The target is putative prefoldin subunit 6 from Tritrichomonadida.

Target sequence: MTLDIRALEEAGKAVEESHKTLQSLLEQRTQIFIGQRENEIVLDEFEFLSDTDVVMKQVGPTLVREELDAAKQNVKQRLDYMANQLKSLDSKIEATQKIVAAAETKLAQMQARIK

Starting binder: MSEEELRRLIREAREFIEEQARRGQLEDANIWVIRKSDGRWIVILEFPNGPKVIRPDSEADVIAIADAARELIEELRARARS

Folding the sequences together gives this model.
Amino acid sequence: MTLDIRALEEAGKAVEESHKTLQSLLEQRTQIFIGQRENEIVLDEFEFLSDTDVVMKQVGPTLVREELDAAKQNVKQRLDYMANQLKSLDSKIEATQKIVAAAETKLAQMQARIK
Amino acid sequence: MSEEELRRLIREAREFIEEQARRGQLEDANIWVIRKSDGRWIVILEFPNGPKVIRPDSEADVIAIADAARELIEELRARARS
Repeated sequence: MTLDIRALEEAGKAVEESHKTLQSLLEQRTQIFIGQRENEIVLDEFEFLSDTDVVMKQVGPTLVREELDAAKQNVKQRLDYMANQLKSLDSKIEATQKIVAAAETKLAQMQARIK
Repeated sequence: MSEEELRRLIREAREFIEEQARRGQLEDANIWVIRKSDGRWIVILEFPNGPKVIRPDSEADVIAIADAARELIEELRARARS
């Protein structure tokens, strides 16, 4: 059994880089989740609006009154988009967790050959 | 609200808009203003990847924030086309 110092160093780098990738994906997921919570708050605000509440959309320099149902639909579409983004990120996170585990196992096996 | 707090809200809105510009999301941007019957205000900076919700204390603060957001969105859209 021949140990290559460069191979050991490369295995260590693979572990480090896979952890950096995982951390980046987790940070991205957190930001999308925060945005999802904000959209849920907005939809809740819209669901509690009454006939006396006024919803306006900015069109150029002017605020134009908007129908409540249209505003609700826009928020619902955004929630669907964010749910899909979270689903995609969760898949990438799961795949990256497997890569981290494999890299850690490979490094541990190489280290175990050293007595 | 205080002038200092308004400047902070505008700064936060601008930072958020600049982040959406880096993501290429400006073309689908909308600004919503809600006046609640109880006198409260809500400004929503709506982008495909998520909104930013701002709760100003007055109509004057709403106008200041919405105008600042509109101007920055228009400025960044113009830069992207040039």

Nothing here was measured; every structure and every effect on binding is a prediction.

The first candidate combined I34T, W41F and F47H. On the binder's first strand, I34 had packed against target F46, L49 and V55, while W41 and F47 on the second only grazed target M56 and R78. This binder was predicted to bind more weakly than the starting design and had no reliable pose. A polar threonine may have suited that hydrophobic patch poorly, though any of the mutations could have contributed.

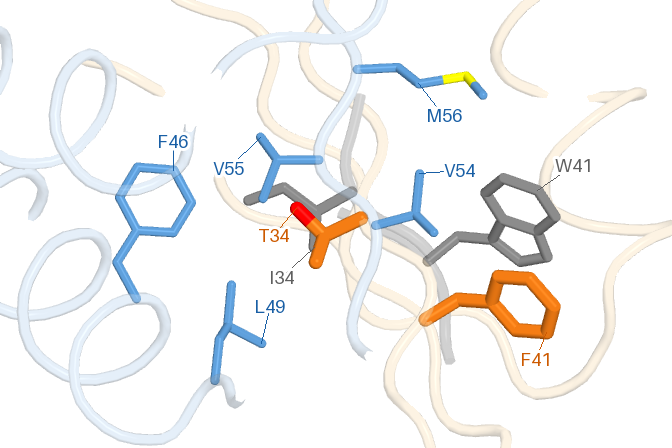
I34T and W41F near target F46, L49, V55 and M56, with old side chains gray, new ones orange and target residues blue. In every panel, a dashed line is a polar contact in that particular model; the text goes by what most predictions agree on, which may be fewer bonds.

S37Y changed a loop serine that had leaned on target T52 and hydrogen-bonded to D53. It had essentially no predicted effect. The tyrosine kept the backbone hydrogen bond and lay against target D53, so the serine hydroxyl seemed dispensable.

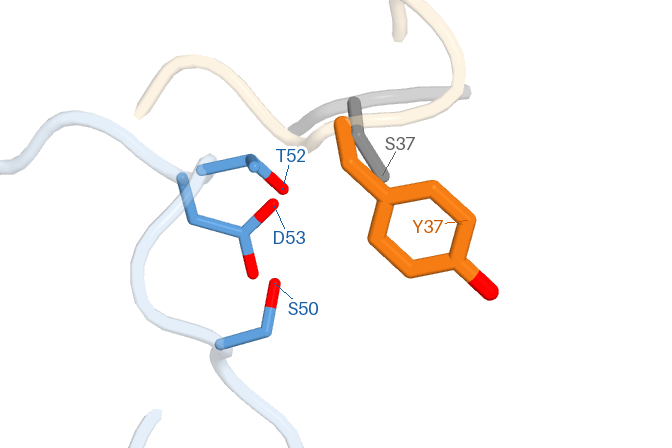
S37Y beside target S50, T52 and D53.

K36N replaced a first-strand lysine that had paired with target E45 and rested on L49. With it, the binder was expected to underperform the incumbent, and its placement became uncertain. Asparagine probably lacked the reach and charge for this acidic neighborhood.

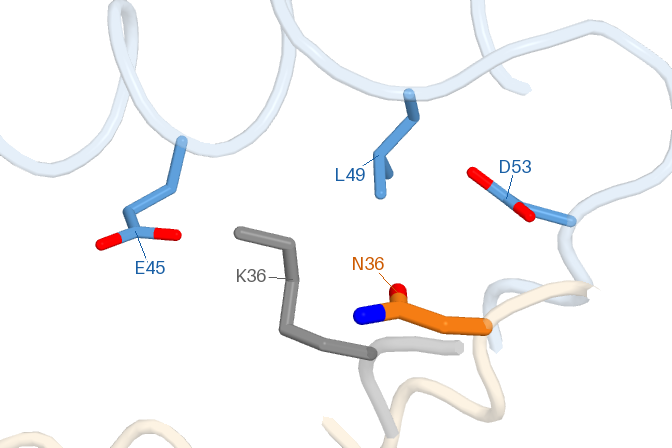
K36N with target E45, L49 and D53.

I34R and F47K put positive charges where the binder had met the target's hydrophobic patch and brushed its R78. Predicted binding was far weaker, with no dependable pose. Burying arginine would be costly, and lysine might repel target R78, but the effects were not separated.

Aim of the exercise:
The required output is the entries from their opening line through the line holding "Folding the sequences", repeated exactly, with both end lines kept.

Response area:
The target is putative prefoldin subunit 6 from Tritrichomonadida.

Target sequence: MTLDIRALEEAGKAVEESHKTLQSLLEQRTQIFIGQRENEIVLDEFEFLSDTDVVMKQVGPTLVREELDAAKQNVKQRLDYMANQLKSLDSKIEATQKIVAAAETKLAQMQARIK

Starting binder: MSEEELRRLIREAREFIEEQARRGQLEDANIWVIRKSDGRWIVILEFPNGPKVIRPDSEADVIAIADAARELIEELRARARS

Folding the sequences together gives this model.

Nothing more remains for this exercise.